When most people think of me-time they assume you have to sit in the bath with a face mask on, diffuse essential oils, or meditate. If that’s your thing – go for it! However, you can use that time to do literally anything that brings you joy. For me, my self-care time is spent going for a walk to get some fresh air, clear my mind, and take some photos. Going to the gym is another great option or things like singing in the car with your favorite music blasting, cooking a meal, styling a new outfit, etc.

Compliment Yourself

I challenge you to compliment yourself each time you compliment someone else. I, for one, toss around genuine compliments like they’re going out of style. I love to hype up my friends and even people I don’t know. My mindset is that if kind thoughts about someone pop into my head, it’s not doing me any good to keep that to myself! So, a great way to treat yourself how you treat others is to show love to yourself as much as you spread love to others.

This may be a huge challenge, I feel silly when I do it. But, over time that positive reinforcement will make its impact! Just say something positive about yourself in your head, doesn’t have to be elaborate. But, just remind yourself that you are equally as worthy of praise as those you’re giving it to. Usually, they’ll compliment back or thank you for your kindness, but the strongest impact words have on us are the ones we say to ourselves.

Make Two Lists

When it comes to organizing my life, I like to keep it simple. I fail at journaling, my agenda is a mess, and I lose everything if it’s not on my phone. So, something that is attainable for me and has helped me feel more balanced is keeping two separate lists taped above my desk. One with things I’ve accomplished and one with my future goals. I’ll check things off as I progress, moving them to the ‘done’ column. It seems elementary, but visualizing your achievements is a huge motivator. It really grounds me and reminds me that I actually have done a lot of good things which acts as incentive to tackle the rest moving forward. 

 

Take Care of Your Mental and Physical Health

Talk to a counselor if you’re experiencing mental strain. Eat three nutritious meals a day. Take your medication if it is prescribed to you. Get your body moving and hydrate well. 

These are all super simple things we should do to maintain or improve our mental and physical condition. When things get hectic for me, these two things fall at the bottom of the totem poll. I neglect this far too frequently, though it is the foundation of my productivity in the first place. Seems counter-intuitive, and it is, but I’m making it a goal to prioritize my body and mind. You should too!

Know and Be Confident in Who You Are

Of course you know yourself, you are you, but do you know yourself? It’s easy to get caught up in everyone else’s lives because of the social media revolving world we’re living in, which also makes it possible to fall victim to comparison and ultimately impersonation. It’s important to stay on top of yourself and reinforce your core values, beliefs, passions, and presentation. Talk with yourself. No, seriously! Talk things out and figure out the type of person you want to be. Talk about what you’ve fought for and why that is important to you, set boundaries for yourself, reinvigorate an old passion, and think about where today’s actions will lead you in the future.

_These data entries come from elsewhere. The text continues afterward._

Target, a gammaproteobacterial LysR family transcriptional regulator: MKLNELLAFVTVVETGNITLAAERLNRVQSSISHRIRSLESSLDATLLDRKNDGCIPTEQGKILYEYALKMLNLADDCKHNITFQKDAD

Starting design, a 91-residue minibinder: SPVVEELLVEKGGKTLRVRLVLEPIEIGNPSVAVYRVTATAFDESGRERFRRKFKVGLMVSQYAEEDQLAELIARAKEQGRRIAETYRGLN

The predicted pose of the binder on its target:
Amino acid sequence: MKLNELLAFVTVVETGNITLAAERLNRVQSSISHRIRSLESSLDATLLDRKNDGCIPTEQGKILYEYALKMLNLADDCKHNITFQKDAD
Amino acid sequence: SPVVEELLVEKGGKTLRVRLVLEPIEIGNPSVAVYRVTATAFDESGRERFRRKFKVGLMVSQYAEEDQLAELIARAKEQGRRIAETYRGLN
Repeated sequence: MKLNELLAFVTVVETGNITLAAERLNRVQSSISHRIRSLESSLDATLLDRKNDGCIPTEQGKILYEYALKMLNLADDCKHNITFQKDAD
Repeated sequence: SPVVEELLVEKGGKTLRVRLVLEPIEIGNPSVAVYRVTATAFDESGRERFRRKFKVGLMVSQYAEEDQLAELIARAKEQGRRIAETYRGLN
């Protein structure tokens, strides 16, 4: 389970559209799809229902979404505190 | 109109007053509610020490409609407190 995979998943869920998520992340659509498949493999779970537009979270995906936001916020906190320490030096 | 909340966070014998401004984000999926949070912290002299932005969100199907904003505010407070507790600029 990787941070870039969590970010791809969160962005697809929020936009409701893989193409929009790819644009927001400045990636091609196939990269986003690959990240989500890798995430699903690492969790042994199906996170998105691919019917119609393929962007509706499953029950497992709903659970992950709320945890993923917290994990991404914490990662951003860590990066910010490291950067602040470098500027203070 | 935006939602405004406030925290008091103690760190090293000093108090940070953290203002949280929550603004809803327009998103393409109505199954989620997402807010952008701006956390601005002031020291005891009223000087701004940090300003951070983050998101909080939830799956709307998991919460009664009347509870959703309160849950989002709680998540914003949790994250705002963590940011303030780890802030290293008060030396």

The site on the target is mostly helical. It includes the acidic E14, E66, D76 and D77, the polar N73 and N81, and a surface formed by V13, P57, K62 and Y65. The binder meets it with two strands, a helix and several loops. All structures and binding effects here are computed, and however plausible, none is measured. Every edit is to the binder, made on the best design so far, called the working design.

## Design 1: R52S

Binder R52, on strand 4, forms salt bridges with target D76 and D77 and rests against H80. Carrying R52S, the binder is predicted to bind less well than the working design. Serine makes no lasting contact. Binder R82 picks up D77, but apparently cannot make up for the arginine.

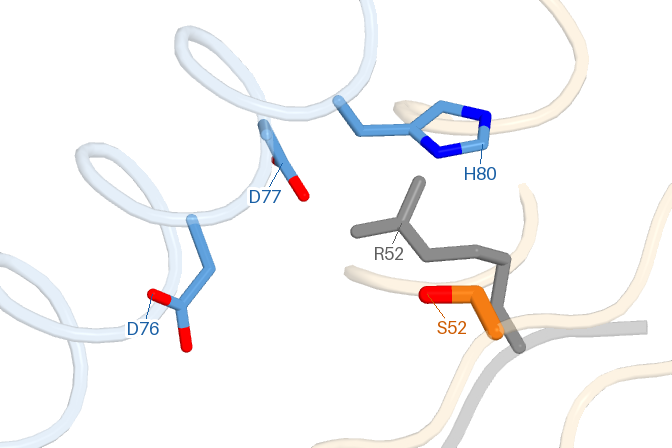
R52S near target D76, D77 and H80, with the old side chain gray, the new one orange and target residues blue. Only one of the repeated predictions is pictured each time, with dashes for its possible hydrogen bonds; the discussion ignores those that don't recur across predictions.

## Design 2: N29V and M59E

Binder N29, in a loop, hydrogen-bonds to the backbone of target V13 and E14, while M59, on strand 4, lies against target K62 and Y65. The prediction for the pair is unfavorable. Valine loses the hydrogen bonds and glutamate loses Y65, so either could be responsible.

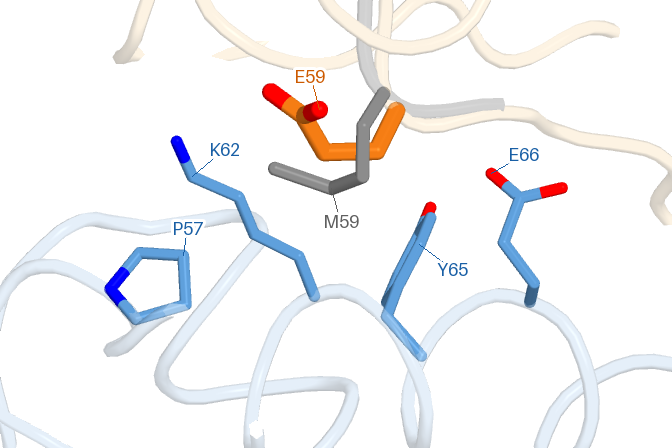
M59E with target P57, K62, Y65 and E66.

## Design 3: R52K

Establishing that solid relationship with yourself will make life a breeze. It won’t happen over night and it will change as your life progresses, so as it does … keep yourself in check. Confidence will come with time and you’ll continually learn new things about your abilities and know how to handle curve-balls that may alter those core beliefs.

I’m human and also have been extremely self conscious my whole life, so all of these things are a work in progress — I wrote this to help us both out. Don’t let this list intimidate you … take it step by step and at whatever pace works for you. There are always going to be good days and bad days when it comes to your confidence, but make it a goal to see yourself from a different perspective. Empathize with yourself how you would with someone else in the same situation. 

 

You’re strong, beautiful, intelligent, and capable. But, you don’t need me to tell you that. Believe it for yourself! You’re pretty awesome, so give yourself credit.